At the end of this module, you should be able to:
This module goes more in depth into the physics of how refraction occurs. It is not necessary to do this module in order to understand the rest of the modules, but is included for those who want that in-depth understanding.
The bending of EM rays is called refraction. All EM radiation in the atmosphere refracts to some degree. Much of this course will concern the causes and effects of refraction on EM propagation. The following pages in this module will provide some background on the causes of refraction. The material on this page is theoretical in nature, but will be provided using animations and graphics, not mathematical equations. By understanding the various causes of EM refraction, you will be better able to apply the later course material to practical uses.
Refraction is caused by the response of charged particles to EM radiation. As we have seen, accelerating charges such as electrons generate EM waves. These EM waves in turn cause movement of other electrons at some distance from the generation source. When these latter electrons move, they absorb some of the original EM energy, but they also create new EM waves of their own. This process is sometimes called reradiation. It is the reradiation that causes the EM energy to be refracted. The reason for this is quite complex, but with the use of some diagrams, you should be able to gain a basic understanding of how the reradiation of initial EM causes refraction.
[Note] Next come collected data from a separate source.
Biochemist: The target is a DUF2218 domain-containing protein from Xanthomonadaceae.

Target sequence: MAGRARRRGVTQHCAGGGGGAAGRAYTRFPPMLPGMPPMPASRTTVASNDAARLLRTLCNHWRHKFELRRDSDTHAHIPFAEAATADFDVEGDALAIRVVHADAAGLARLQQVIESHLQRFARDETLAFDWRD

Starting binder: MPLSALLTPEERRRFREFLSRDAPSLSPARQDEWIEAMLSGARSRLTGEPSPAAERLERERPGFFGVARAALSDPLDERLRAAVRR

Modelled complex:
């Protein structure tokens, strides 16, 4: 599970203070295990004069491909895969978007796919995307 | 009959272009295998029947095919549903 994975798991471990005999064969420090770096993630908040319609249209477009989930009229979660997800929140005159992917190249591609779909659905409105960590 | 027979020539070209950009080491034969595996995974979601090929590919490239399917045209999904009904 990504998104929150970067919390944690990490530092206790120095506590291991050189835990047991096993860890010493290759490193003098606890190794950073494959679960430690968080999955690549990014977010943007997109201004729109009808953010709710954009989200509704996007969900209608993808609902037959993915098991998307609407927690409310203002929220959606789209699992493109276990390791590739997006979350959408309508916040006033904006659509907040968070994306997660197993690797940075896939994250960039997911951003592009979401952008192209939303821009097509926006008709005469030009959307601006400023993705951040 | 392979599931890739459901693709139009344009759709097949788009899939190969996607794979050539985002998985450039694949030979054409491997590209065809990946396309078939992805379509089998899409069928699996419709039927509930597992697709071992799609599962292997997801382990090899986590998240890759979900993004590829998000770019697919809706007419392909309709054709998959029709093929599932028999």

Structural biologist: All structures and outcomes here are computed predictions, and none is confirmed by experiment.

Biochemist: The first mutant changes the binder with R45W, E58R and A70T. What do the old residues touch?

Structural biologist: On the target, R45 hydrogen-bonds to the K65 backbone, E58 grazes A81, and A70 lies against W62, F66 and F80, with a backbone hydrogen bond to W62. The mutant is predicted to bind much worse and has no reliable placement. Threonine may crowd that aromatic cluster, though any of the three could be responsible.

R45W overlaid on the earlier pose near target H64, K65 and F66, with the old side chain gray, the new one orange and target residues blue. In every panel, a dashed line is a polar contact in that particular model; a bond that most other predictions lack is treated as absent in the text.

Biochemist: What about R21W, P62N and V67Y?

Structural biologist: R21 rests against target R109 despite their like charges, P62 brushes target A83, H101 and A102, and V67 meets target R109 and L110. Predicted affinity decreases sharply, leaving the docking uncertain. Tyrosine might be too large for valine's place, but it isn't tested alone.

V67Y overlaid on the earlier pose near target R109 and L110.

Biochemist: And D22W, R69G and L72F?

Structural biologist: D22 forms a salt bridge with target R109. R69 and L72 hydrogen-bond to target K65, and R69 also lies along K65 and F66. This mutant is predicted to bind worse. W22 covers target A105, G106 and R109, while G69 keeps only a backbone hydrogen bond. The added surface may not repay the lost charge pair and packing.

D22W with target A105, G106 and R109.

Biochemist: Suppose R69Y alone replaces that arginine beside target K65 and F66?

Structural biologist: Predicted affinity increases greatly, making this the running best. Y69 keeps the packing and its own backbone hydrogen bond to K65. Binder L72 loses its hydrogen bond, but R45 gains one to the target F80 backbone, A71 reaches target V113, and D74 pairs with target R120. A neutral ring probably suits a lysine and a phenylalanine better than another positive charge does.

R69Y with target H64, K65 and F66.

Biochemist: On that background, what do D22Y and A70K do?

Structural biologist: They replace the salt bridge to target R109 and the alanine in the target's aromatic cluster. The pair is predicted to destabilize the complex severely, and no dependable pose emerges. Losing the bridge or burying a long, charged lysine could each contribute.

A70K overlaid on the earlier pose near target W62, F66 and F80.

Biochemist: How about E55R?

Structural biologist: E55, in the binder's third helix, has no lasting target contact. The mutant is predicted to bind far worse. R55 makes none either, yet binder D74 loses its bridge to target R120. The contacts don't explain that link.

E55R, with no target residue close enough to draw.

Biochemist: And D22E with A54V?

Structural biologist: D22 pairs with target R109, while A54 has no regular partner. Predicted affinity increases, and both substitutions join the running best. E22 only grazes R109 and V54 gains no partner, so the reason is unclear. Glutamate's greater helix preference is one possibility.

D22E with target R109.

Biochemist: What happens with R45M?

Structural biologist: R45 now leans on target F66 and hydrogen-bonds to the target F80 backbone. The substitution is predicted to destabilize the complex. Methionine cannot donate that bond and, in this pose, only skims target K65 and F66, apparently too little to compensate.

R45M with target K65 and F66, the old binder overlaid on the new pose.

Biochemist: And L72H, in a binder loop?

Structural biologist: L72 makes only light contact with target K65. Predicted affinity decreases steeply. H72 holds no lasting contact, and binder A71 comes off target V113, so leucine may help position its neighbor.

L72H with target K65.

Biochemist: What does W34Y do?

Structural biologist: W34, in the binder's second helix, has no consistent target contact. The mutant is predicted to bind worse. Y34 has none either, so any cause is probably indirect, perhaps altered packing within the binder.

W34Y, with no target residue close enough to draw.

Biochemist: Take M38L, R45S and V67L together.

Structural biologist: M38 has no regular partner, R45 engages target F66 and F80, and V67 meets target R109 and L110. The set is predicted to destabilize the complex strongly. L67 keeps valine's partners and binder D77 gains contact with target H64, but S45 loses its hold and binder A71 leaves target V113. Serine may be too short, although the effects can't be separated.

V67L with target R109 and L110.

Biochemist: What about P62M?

Electrons can exist in two forms: bounded or free. Bounded electrons are closely connected to individual atoms or molecules. This is because the nuclei of atoms contain positively-charged protons that attract the negatively-charged electrons. The electrons in nonmetals, including all the gases in Earth's troposphere, contain only bounded electrons. Learn more about bounded electron refraction here.
Free electrons are not closely connected to a particular atom or molecule; they move freely among various atomic nuclei. Metals contain large numbers of free electrons. This makes metals good electric conductors; electricity is the movement of free electrons. The ionosphere also contains free electrons. This is not because there are metals in the ionosphere. The reason is that the atoms and molecules in the ionosphere absorb large amounts of radiation (primarily UV) from the sun, which makes the electrons so energetic that they are not held to one nucleus. Matter which consists of free electrons is called plasma. Learn more about free electron refraction here.
Earlier we discussed how EM radiation has wave characteristics. The phase speed of a wave is how fast the phase lines (i.e. wave crests or troughs of the EM field) move. In outer space, the phase speed is a constant, it is "the speed of light", often indicated by the letter "c". In the atmosphere, the phase speed of EM radiation varies. Although this variation is minuscule, it is still significant enough to cause important effects on EM propagation.
When EM radiation passes through a medium that causes variations in phase speed it tends to bend in the direction of the slower phase speed. You can visualize this by imagining that the waves in the faster part of the medium and the associated phase lines move faster compared to the same phase lines that are in the slower part. This bends the phase lines toward the slower waves. Since the EM energy travels at right angles to the phase lines, this means that the EM signal will bend (refract) toward the region of slower phase speeds.
So we see that refraction is related to the phase speed. We define the index of refraction as the speed of light in a vacuum divided by phase speed. So EM waves will tend to bend toward regions of higher index of refraction.